ACTIVITY: Among the records below, find each line that includes the string "MLGILLVDHGSRRAEANAQLDDMAARVARLLPPGTPLATAHLDVCAPTIADGIAVLLARGCDELRVLLYFLSDGRHVREDIPGLVRAALAAHPQVRWSMGGALGPDDVLAQLMLARAGITPASSPP" and copy it.

(Stored entries)
::::::

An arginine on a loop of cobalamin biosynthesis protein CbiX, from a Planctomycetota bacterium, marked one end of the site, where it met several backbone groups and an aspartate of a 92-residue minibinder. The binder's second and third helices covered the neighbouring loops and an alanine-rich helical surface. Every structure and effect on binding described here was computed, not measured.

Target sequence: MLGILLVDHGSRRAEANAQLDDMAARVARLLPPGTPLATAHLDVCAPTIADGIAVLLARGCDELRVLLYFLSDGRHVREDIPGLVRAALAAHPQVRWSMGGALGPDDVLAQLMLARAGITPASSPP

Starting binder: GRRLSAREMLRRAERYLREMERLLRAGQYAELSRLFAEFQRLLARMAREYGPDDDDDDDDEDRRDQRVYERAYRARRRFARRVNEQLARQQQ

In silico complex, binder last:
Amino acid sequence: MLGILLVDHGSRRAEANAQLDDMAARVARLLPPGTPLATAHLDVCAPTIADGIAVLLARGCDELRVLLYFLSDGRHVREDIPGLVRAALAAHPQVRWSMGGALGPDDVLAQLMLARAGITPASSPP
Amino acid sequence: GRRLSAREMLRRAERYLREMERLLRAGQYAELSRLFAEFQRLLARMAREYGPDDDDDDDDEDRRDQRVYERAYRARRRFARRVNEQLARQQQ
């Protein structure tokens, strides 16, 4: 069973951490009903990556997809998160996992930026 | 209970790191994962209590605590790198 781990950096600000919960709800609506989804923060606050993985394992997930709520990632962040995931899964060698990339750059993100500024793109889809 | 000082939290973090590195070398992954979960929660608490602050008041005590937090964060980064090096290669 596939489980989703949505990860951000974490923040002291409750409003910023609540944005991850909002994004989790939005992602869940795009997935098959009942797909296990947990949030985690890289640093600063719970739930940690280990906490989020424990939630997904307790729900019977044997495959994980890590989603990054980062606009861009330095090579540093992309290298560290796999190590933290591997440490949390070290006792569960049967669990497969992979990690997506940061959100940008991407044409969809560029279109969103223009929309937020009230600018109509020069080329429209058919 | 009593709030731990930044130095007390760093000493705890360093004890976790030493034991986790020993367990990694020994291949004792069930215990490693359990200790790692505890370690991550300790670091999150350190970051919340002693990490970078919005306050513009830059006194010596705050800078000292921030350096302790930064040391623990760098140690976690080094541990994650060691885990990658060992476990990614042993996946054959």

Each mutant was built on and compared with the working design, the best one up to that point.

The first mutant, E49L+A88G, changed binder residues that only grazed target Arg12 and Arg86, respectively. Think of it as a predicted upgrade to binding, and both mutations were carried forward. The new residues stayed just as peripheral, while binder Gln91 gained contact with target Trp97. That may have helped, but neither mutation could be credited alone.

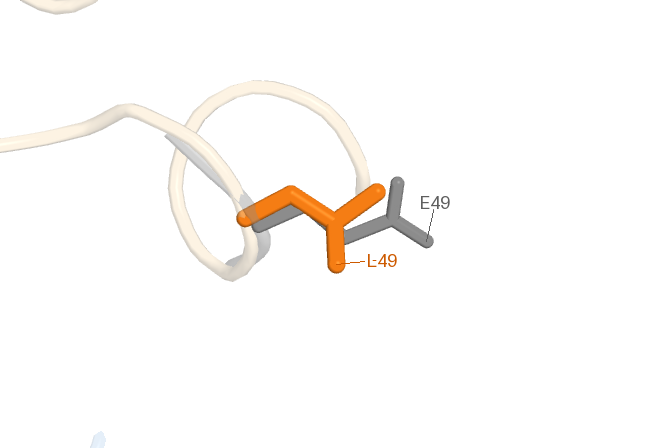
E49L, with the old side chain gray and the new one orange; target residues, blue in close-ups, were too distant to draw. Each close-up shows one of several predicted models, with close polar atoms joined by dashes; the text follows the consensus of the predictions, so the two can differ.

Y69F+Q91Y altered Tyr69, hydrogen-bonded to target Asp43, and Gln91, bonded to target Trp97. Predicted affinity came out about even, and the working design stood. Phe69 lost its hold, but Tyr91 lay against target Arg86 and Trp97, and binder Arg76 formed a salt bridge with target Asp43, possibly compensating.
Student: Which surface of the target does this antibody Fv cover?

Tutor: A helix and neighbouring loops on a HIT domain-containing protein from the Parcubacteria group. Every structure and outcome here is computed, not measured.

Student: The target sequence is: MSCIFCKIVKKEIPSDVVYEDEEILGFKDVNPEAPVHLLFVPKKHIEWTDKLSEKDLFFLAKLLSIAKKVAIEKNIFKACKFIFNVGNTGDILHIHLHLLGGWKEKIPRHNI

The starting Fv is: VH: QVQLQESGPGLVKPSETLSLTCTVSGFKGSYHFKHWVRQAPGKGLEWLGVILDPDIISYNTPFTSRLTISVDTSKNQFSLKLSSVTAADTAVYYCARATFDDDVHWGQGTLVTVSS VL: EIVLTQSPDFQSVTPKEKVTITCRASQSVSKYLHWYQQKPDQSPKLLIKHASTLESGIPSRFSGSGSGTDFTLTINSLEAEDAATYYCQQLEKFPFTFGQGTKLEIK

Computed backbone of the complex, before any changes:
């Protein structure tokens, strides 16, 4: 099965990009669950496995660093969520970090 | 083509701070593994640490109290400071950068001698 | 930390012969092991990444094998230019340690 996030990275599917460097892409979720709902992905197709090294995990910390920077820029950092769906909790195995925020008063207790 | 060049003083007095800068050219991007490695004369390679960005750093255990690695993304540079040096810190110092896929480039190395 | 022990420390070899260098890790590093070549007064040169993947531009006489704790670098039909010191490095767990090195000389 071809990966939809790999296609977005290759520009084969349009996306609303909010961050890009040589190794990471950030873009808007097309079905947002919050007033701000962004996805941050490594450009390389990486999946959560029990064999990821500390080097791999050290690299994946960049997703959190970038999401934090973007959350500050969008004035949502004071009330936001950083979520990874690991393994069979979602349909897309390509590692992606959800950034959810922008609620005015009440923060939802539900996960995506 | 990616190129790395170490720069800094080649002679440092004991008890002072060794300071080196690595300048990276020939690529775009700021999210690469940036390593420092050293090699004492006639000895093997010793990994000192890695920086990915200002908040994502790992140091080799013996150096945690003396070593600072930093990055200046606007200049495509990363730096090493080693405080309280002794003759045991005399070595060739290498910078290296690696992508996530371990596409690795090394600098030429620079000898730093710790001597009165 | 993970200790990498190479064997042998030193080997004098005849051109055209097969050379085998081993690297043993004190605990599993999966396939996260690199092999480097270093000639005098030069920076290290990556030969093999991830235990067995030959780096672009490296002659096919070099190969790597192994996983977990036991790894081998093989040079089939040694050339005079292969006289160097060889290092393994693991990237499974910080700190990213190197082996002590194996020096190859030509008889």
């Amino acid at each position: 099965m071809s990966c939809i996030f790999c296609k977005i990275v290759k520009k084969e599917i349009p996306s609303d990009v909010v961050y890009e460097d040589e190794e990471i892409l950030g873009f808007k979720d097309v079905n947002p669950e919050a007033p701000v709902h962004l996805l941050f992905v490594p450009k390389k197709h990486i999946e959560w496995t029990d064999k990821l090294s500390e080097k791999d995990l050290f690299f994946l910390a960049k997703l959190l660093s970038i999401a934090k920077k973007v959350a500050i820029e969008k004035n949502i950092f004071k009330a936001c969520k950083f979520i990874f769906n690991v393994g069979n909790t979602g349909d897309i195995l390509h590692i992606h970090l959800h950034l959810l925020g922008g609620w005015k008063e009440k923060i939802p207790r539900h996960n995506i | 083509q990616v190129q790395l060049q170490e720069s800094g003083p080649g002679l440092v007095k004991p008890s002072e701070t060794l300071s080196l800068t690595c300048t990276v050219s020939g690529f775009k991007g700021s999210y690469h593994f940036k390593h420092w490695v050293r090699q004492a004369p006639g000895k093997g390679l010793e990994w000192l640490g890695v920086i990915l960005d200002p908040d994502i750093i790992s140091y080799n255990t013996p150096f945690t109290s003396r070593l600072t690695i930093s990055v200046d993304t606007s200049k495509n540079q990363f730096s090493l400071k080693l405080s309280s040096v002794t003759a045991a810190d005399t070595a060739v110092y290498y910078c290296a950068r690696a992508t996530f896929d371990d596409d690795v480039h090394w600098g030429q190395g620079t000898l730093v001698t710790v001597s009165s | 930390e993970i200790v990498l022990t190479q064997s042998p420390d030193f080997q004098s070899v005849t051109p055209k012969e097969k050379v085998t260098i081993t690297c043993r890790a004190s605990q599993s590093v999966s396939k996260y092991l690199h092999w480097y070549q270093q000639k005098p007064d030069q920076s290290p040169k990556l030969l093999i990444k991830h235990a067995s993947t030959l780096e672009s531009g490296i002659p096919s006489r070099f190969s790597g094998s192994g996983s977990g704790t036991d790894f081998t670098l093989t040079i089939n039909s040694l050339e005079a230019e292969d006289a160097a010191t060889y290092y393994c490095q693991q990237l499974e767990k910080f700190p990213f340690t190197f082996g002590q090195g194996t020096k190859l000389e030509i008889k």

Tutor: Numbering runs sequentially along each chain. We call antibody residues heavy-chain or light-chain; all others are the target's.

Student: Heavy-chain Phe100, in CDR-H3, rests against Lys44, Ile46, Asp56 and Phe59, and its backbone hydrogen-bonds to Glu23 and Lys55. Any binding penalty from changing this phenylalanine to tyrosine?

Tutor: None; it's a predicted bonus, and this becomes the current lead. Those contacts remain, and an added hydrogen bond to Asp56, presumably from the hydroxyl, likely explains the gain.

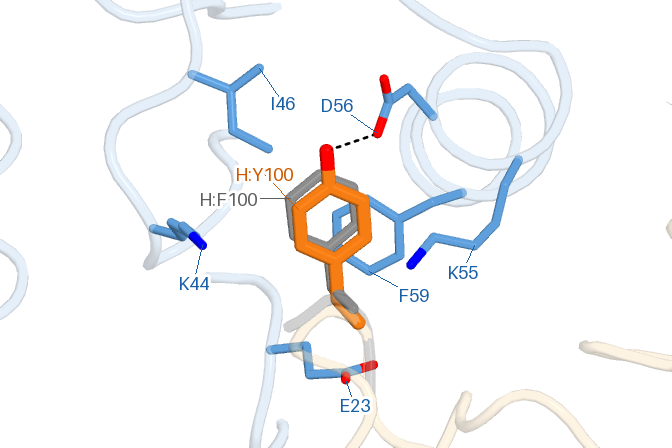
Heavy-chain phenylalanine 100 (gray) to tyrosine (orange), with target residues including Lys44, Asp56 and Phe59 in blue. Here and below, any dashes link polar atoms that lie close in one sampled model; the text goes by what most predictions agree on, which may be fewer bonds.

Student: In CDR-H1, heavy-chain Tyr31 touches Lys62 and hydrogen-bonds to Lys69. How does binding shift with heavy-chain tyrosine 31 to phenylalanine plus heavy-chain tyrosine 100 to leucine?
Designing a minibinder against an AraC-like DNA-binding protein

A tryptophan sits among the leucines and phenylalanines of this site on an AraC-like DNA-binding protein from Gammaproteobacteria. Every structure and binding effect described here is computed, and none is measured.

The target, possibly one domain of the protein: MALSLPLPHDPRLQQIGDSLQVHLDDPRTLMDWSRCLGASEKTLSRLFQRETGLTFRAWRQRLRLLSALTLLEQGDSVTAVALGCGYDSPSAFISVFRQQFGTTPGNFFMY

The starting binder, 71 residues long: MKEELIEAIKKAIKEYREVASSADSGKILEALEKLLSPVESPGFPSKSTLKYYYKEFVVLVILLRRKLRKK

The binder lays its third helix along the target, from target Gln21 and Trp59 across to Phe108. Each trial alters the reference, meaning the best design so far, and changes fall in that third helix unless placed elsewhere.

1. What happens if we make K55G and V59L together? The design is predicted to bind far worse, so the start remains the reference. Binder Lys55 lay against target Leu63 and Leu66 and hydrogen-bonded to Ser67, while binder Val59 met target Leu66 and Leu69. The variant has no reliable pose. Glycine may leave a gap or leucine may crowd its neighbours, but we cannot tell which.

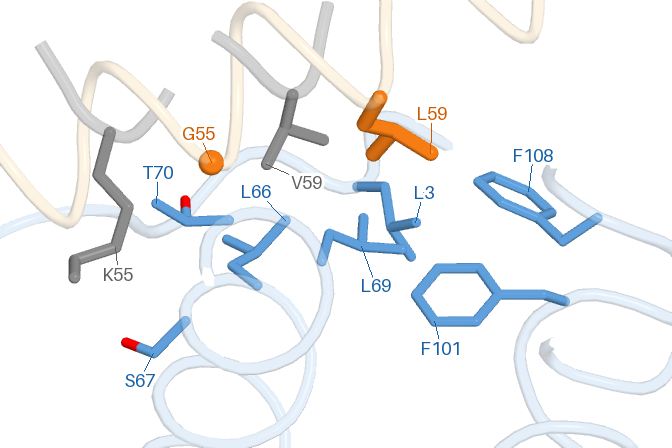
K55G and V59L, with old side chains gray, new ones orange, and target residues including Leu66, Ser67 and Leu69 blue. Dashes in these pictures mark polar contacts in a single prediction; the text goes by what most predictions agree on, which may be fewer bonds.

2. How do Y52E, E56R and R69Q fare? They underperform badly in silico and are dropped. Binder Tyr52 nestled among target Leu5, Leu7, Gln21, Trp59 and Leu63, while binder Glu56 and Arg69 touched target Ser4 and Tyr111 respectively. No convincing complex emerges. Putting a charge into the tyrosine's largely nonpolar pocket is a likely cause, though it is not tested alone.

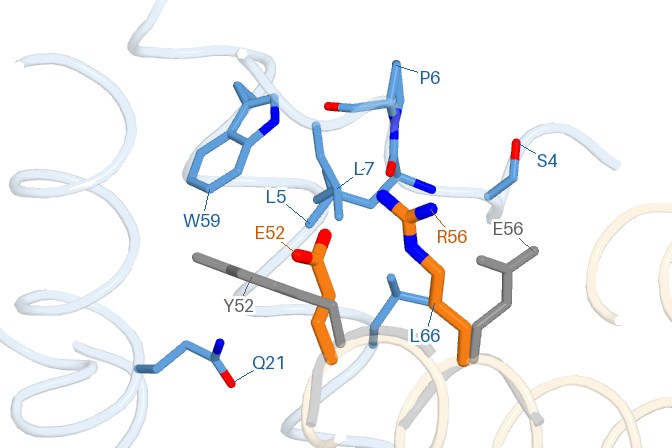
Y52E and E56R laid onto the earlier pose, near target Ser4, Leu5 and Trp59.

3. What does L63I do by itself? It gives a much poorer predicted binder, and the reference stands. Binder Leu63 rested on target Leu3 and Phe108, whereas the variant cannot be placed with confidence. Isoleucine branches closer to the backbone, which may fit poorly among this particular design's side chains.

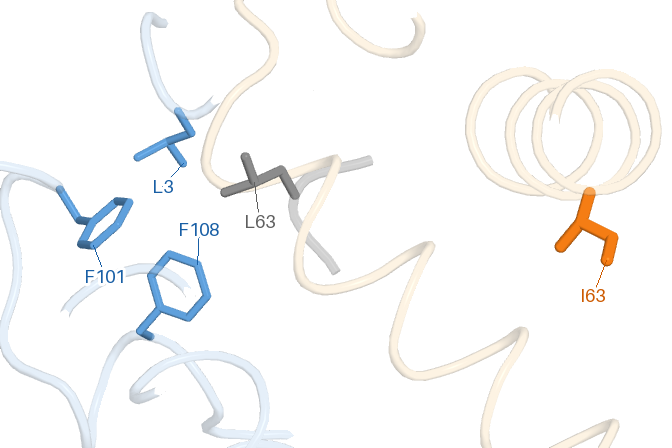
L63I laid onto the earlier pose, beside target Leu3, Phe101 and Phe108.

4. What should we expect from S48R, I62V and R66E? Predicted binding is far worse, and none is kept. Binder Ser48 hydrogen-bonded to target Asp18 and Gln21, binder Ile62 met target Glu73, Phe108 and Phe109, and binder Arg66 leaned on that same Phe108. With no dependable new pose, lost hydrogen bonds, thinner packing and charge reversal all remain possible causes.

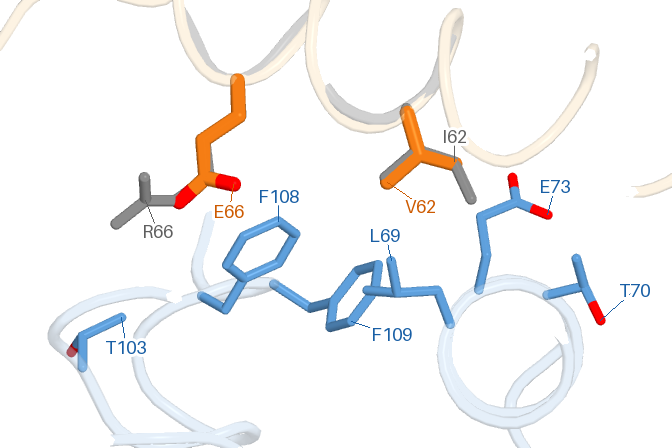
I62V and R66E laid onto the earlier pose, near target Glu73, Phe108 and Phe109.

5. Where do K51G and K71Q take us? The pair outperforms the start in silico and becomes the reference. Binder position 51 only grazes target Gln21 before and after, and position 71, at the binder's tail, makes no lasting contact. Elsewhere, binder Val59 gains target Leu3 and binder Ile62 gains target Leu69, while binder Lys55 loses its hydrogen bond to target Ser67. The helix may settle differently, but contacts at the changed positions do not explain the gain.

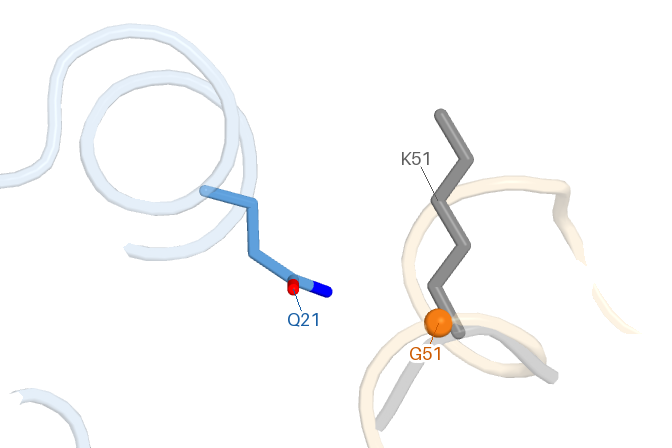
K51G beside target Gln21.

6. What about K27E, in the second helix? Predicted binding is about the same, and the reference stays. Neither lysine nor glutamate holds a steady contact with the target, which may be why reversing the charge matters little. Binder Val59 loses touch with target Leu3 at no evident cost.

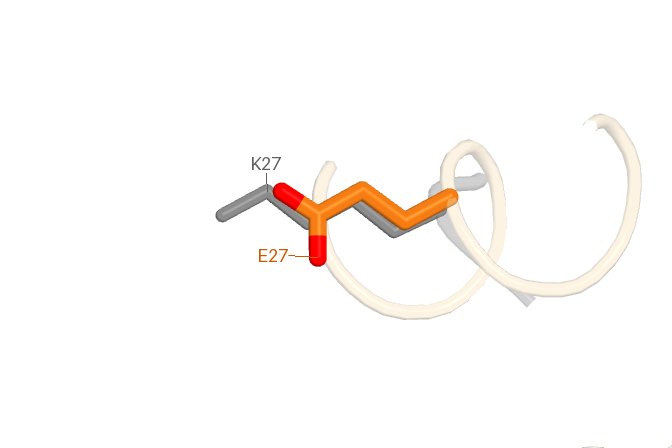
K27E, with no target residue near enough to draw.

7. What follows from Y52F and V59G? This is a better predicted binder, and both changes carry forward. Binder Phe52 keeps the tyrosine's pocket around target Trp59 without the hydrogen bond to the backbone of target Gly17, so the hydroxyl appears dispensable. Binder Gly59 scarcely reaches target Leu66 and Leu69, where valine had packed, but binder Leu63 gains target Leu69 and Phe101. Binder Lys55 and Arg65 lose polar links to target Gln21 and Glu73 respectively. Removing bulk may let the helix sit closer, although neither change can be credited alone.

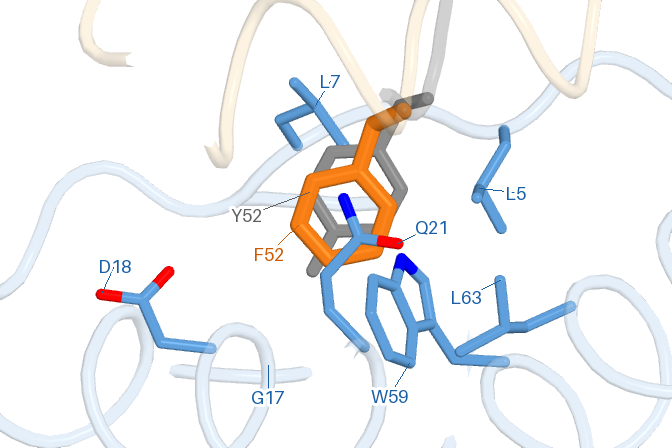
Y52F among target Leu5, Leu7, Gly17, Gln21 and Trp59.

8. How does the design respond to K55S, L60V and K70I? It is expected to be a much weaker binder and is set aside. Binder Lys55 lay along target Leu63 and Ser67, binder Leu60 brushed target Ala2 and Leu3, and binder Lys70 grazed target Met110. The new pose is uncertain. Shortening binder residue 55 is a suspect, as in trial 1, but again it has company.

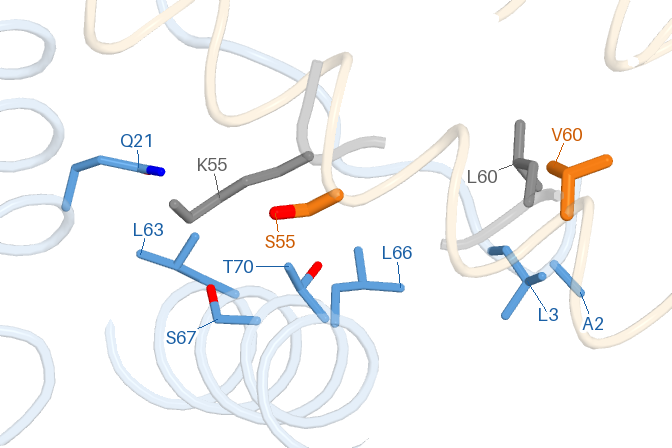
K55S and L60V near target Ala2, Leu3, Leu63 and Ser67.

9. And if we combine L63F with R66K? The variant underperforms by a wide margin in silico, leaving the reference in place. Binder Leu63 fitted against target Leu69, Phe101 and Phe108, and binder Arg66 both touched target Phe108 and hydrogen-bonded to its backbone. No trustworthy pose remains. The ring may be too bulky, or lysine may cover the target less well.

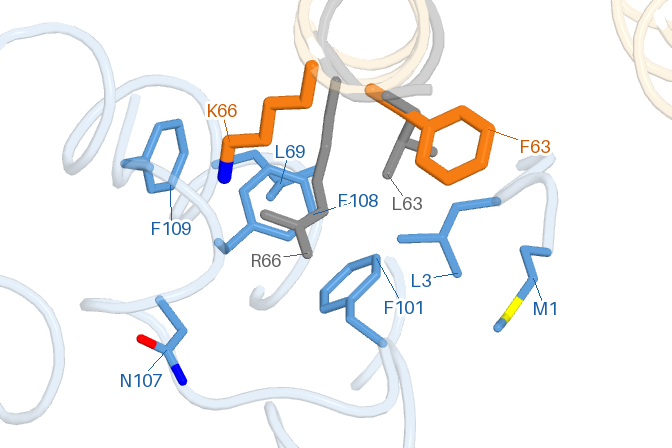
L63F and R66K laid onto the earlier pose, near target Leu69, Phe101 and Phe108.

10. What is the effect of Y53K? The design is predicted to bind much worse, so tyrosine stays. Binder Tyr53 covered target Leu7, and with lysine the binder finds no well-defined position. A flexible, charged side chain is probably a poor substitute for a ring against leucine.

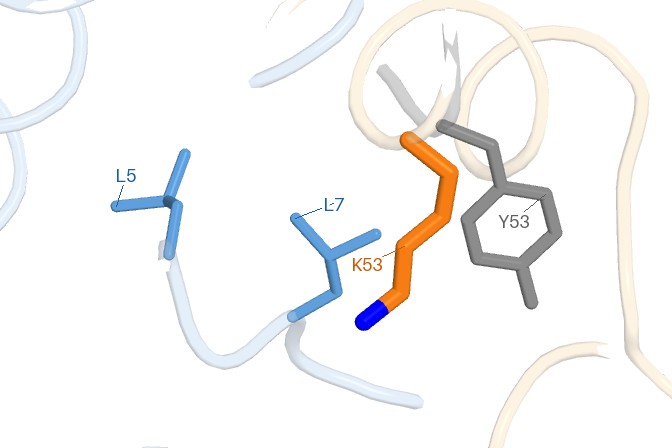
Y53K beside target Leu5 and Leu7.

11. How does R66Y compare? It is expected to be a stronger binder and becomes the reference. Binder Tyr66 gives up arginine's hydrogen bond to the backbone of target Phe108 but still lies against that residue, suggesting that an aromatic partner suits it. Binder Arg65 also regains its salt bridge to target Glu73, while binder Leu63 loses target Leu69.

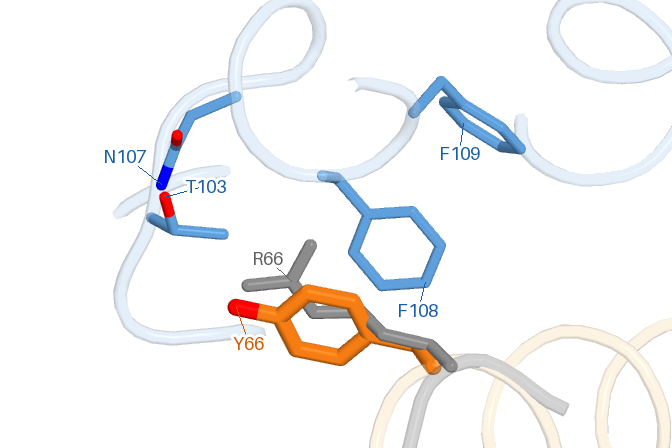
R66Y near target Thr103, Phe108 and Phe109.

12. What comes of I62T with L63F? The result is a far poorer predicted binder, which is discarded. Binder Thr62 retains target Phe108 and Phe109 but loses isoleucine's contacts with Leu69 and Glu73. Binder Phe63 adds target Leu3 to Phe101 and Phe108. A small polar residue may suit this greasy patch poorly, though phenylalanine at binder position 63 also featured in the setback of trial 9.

::::::

EXPECTED OUTPUT:
Target sequence: MLGILLVDHGSRRAEANAQLDDMAARVARLLPPGTPLATAHLDVCAPTIADGIAVLLARGCDELRVLLYFLSDGRHVREDIPGLVRAALAAHPQVRWSMGGALGPDDVLAQLMLARAGITPASSPP
Amino acid sequence: MLGILLVDHGSRRAEANAQLDDMAARVARLLPPGTPLATAHLDVCAPTIADGIAVLLARGCDELRVLLYFLSDGRHVREDIPGLVRAALAAHPQVRWSMGGALGPDDVLAQLMLARAGITPASSPP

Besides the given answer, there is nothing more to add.